In fascinating detail, Matteo's book demonstrates the myriad ways in which the Beatles and their inner circle exploited their moving image to build an empire that lasts into the present day. As Matteo reveals, the band's film productions — "A Hard Day's Night" (1964), "Help!" (1965), "Magical Mystery Tour" (1967), "Yellow Submarine" (1968), and "Let It Be" (1970) — act as key reference-points for the various phases of the band's unparalleled career. Indeed, "A Hard Day's Night" celebrates their mop-top era, while "Help!" and "Magical Mystery Tour" provide touchstones for the mind-altering substances — weed and acid, respectively — that left an indelible stamp on their music. And, depending upon which camp you subscribe to, "Let It Be" may just be rock 'n' roll's all-time breakup movie.
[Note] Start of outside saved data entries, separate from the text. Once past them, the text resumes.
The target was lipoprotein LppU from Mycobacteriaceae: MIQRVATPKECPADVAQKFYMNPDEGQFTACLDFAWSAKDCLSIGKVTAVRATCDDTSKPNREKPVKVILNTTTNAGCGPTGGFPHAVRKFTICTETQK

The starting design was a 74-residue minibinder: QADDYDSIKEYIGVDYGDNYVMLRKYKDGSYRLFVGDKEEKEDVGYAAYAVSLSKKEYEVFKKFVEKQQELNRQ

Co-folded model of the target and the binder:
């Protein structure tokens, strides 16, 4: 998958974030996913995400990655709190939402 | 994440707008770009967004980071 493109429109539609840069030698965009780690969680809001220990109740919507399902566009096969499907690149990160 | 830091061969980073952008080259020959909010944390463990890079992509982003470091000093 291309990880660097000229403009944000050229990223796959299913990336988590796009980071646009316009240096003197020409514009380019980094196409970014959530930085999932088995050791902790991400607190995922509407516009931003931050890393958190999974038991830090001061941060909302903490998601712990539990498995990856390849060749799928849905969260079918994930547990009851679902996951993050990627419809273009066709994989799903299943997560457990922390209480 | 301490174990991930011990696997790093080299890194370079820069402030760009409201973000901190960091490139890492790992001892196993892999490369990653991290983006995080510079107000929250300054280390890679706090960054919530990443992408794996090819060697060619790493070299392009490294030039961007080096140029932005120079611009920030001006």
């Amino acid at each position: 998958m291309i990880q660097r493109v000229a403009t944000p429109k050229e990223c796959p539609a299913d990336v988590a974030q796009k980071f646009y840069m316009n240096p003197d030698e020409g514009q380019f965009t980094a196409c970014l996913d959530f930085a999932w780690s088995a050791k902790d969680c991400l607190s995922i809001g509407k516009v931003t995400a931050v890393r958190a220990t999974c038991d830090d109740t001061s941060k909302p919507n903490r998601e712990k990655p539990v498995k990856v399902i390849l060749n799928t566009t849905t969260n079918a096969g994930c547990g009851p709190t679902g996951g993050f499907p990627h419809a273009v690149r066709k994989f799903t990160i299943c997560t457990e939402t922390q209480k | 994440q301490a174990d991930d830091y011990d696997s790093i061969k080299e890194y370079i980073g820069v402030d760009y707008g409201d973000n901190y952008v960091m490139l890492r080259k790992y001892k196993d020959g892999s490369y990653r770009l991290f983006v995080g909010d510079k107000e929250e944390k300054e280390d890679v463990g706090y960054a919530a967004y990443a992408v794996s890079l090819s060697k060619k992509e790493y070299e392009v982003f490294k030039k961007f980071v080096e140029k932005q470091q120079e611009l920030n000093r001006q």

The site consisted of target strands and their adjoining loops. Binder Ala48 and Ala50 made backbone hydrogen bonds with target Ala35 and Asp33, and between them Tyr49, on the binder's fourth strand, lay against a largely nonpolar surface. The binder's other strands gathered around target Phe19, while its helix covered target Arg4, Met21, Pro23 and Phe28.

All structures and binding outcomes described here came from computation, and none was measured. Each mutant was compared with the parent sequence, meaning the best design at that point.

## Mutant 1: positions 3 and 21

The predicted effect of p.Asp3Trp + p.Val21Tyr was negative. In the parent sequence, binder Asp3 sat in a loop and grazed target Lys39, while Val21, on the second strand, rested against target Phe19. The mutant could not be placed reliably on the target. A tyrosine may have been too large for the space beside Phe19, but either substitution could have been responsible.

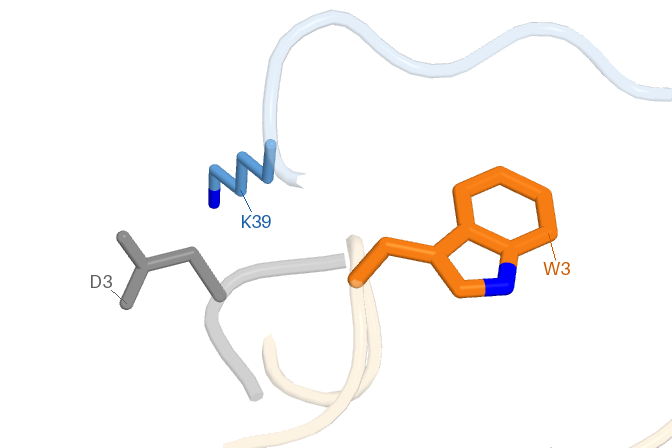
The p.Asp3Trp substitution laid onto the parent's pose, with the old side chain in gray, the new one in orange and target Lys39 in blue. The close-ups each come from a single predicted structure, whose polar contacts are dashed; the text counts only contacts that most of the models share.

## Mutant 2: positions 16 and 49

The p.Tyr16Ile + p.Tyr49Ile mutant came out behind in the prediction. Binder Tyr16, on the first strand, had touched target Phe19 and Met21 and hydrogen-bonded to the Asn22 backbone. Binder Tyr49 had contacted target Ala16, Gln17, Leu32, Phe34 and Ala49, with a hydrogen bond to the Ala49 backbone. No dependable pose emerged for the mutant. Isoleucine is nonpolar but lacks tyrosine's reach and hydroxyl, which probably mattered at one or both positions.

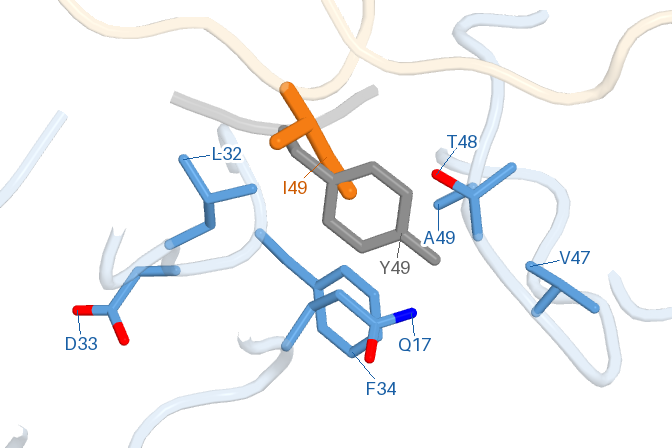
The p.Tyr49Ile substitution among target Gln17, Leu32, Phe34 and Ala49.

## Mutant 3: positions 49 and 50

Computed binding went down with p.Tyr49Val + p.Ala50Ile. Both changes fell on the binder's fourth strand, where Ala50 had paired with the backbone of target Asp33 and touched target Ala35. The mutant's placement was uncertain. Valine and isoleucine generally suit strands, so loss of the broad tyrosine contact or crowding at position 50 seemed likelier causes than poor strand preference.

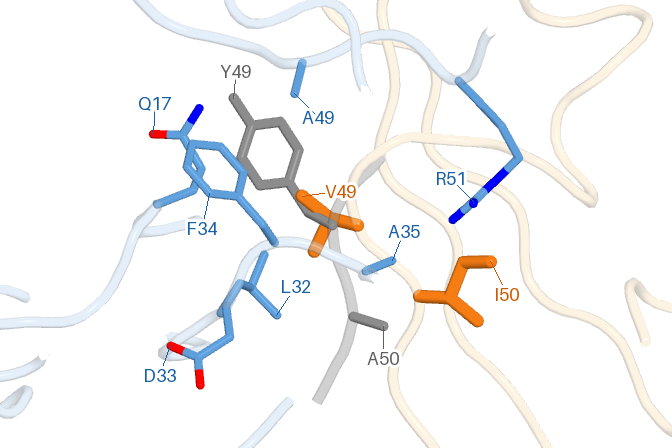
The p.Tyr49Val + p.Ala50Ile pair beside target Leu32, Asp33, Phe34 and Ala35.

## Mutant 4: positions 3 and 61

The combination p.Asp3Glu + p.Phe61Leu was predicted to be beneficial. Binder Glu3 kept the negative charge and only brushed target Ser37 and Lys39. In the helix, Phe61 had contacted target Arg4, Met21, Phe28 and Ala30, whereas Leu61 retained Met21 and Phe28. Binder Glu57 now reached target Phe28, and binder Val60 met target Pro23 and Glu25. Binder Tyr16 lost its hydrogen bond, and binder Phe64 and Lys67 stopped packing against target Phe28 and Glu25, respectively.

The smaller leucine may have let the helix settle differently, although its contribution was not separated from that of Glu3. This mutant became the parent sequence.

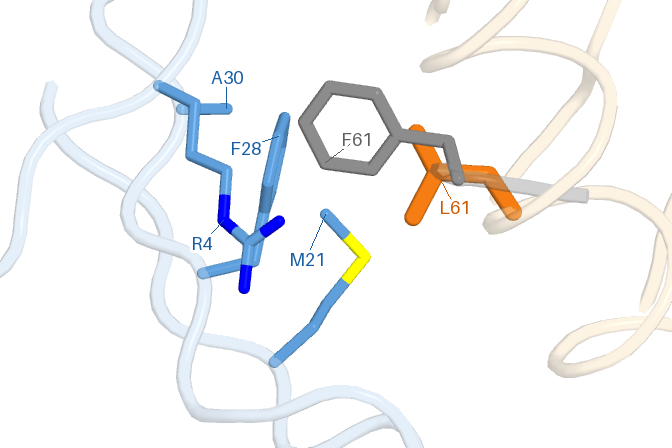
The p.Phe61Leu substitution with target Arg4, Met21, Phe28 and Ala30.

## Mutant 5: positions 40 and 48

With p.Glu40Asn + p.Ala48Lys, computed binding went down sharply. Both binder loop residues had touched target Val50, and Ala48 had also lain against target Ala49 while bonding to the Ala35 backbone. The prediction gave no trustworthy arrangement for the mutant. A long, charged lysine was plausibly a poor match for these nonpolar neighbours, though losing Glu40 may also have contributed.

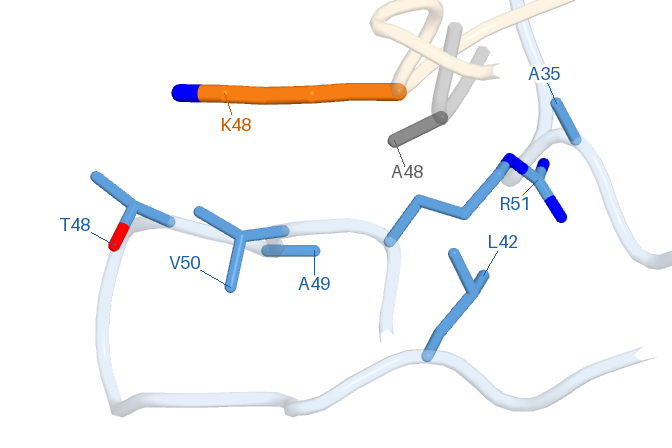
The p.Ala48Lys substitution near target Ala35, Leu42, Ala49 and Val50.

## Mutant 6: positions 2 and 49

Film aficionados will take special note of Matteo's lavish attention on the historical origins and making of "A Hard Day's Night," the consensus masterwork among the lot. Matteo situates Richard Lester's elegantly photographed rock musical, with its crisp black-and-white tableau, within the evolving tradition of New Wave cinema.

Readers will enjoy peeking under the hood when it comes to the Beatles' films. Take the famous sequence that graces the beginning of "A Hard Day's Night" — the high-octane scene in which the Beatles run for their lives across the London streetscape with a bevy of fans rabidly nipping at their heels.
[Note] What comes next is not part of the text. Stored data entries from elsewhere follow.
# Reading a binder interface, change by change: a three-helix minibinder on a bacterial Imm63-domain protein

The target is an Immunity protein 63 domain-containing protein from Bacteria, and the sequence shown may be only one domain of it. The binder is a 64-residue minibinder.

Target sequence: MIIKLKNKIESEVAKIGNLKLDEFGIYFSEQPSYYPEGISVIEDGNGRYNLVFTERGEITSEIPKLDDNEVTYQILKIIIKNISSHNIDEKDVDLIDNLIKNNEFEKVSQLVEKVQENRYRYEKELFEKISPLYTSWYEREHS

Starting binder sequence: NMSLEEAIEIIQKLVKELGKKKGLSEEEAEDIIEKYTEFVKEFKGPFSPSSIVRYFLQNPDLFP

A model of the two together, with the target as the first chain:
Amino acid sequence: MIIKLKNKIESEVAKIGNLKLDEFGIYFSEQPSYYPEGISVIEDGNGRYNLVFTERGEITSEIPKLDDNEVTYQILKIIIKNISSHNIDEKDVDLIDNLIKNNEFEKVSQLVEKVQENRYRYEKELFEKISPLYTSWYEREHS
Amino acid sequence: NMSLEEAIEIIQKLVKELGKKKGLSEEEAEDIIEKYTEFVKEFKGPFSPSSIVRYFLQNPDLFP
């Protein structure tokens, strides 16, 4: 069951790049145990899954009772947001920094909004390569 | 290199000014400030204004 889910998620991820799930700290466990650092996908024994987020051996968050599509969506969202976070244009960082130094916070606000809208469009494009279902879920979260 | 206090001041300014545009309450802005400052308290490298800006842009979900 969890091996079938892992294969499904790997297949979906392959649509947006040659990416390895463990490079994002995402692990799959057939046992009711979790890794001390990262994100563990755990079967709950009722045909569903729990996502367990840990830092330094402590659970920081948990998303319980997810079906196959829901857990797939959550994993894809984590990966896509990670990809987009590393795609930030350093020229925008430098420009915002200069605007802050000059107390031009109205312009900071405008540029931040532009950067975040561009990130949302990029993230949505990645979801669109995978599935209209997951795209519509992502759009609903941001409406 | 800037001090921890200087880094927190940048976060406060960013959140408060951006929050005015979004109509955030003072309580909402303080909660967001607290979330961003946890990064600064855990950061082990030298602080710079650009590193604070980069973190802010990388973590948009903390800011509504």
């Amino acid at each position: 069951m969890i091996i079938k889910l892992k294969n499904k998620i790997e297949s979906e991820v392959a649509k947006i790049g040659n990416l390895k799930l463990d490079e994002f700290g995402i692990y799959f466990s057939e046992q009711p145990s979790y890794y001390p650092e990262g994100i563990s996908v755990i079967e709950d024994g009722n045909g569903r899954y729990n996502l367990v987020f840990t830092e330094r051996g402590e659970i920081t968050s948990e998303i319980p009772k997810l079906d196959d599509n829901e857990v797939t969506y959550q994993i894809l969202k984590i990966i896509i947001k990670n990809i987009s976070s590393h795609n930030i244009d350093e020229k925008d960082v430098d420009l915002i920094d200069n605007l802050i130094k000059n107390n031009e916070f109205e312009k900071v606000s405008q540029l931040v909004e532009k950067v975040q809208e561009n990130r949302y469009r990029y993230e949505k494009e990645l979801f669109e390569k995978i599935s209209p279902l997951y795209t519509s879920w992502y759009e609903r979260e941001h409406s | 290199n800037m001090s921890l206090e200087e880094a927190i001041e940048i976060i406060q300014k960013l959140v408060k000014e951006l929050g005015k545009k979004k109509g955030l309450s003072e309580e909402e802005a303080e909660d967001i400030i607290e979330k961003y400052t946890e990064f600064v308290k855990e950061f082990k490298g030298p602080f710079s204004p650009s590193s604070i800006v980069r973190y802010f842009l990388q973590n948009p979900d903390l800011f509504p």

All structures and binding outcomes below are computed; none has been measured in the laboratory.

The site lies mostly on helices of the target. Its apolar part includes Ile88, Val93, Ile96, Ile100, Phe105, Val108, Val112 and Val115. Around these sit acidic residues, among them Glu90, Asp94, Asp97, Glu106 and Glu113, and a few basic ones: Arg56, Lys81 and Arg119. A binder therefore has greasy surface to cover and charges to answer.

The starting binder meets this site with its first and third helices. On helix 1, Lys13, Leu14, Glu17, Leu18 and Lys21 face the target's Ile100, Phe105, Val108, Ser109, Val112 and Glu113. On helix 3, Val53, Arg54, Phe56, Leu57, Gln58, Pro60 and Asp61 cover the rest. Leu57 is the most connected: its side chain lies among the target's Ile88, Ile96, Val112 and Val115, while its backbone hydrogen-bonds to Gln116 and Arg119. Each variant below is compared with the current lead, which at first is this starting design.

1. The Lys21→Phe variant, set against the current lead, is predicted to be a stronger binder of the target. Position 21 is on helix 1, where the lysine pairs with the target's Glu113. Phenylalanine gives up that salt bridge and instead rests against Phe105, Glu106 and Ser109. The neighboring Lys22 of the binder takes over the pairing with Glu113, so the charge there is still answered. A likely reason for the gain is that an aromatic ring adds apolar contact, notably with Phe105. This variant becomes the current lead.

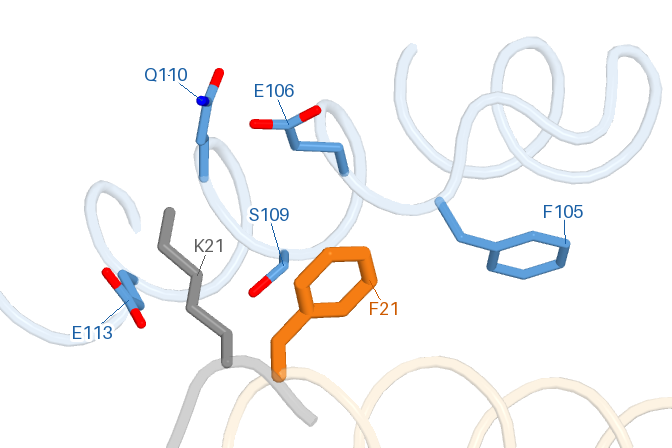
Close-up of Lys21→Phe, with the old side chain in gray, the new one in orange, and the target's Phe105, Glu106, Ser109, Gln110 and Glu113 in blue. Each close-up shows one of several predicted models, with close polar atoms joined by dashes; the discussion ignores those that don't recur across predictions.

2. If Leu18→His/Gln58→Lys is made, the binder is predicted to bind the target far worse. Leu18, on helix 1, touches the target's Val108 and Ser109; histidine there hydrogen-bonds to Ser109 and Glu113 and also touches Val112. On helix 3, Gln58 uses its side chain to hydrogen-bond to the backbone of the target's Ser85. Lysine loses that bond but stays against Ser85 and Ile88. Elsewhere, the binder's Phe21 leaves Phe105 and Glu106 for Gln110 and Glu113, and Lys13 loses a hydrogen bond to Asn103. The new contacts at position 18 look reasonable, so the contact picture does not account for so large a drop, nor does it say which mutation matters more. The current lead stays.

In Matteo's words, "[T]he opening sequences of the film immediately convey the new youthful flowering of post-war England, as exemplified by the bustling capital city and the country's most striking example of the new exuberance and style of the Beatles."
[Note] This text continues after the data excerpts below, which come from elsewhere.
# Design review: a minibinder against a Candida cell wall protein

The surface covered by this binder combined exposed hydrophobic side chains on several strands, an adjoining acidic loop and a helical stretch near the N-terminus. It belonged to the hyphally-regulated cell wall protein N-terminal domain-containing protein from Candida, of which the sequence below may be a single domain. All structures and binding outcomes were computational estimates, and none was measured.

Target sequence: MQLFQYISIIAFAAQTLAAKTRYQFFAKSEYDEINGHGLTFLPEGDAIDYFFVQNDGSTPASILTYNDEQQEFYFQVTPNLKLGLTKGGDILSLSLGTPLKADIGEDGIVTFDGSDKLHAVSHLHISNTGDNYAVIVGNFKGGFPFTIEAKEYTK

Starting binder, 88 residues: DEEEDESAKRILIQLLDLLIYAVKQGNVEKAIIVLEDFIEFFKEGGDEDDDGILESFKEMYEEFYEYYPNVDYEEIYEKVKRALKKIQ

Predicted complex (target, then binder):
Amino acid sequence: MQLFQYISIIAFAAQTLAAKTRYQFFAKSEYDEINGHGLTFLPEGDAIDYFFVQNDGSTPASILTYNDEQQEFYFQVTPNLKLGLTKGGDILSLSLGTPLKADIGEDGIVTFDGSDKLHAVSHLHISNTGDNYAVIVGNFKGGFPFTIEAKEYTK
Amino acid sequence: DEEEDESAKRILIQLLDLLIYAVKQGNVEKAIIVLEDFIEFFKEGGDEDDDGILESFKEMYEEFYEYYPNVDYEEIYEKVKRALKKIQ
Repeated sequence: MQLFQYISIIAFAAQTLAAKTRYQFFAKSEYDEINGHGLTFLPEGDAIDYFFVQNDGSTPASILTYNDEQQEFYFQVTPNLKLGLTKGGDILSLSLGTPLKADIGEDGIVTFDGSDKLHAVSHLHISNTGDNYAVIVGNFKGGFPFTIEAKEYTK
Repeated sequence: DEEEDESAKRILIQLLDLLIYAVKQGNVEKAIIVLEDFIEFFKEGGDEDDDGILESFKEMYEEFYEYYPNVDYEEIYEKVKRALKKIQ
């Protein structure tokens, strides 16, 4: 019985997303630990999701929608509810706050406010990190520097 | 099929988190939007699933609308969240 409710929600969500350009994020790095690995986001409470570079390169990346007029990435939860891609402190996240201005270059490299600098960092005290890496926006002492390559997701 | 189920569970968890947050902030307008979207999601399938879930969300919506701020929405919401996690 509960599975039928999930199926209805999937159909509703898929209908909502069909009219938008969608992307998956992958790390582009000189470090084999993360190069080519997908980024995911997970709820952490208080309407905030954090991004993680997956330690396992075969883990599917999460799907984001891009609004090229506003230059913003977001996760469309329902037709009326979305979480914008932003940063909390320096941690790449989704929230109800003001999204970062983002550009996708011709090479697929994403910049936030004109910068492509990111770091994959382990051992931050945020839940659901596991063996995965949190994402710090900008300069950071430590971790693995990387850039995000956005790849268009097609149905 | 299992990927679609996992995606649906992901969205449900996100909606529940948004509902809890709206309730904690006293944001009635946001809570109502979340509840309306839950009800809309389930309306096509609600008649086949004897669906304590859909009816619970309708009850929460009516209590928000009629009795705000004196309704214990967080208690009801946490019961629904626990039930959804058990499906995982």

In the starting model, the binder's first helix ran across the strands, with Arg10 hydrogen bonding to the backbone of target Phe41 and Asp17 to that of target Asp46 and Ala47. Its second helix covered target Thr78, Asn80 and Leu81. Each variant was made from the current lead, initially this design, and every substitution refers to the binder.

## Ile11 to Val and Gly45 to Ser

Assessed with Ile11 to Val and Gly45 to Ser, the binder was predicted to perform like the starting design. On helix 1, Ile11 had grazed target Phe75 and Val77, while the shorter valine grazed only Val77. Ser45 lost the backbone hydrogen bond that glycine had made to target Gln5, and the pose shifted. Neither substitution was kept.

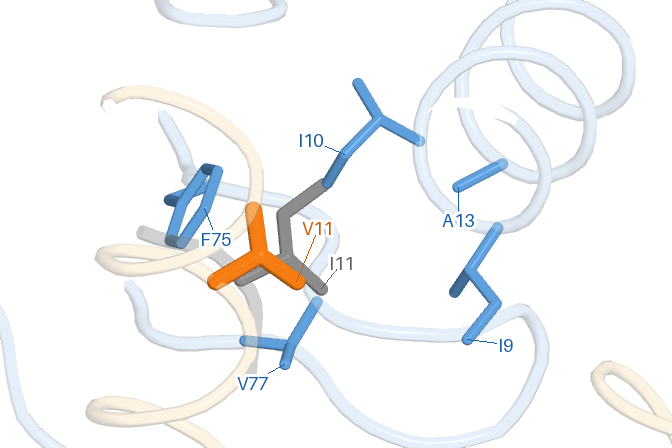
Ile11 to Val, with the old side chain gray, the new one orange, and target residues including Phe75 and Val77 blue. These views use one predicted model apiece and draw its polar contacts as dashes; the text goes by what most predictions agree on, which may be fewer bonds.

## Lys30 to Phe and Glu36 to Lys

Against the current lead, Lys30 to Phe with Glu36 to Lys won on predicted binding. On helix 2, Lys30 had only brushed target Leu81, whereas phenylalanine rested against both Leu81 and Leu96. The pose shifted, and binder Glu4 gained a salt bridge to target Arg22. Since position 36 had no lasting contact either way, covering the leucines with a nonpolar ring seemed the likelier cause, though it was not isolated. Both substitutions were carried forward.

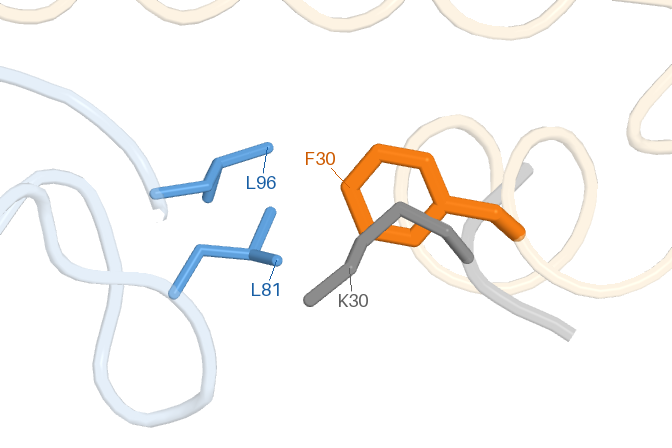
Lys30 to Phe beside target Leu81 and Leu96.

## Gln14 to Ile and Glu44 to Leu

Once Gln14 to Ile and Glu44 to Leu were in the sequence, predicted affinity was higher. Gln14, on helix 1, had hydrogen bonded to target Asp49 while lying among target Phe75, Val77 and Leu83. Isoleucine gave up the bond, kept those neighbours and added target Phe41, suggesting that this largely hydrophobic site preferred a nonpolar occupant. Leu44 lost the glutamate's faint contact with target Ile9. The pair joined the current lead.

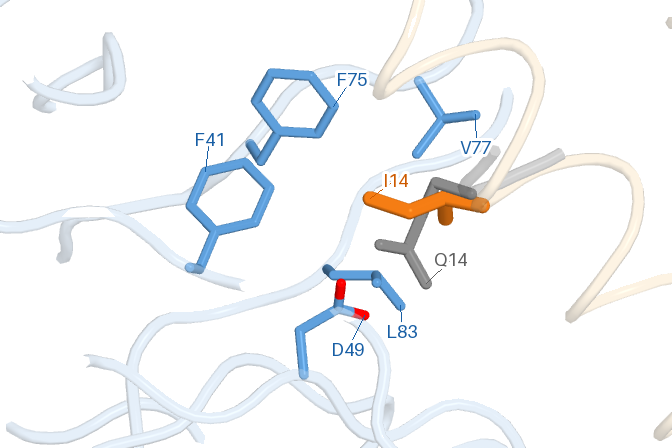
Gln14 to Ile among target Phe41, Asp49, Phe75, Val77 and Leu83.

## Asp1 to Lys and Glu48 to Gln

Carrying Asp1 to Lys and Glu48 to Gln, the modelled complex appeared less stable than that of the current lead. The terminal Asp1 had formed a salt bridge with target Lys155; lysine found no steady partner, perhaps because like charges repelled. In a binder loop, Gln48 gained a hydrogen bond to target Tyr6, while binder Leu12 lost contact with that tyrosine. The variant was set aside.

Love the Beatles? Listen to Ken Womack's "Everything Fab Four" podcast.


But it's more than that. As Matteo shrewdly points out, "Fans of the French New Wave might detect a similarity to a key scene from François Truffaut's 'Jules and Jim' (1962), when Jules (Oskar Werner), Jim (Henri Serre), and Catherine (played by Jeanne Moreau and dressed as a man, complete with moustache and cigar) have a race running over a bridge. The youthful exuberance and sheer joy of both scenes reflect a freedom and carefree camaraderie of the burgeoning youth culture."

Matteo's book doesn't end with the Beatles' standard film canon, extending beyond the boundaries of their career as a working rock 'n' roll band to subsequent reissues, as well as Peter Jackson's much-ballyhooed documentary "The Beatles: Get Back" (2021). Steven Van Zandt recently observed that growing up in the 1960s, with music and film culture blooming like never before, was an artistic Renaissance in its own right. With "Act Naturally," Matteo demonstrates how the Beatles, as the 20th-century Renaissance's undisputed masters, bent their chosen media — musical and visual culture alike — to their will.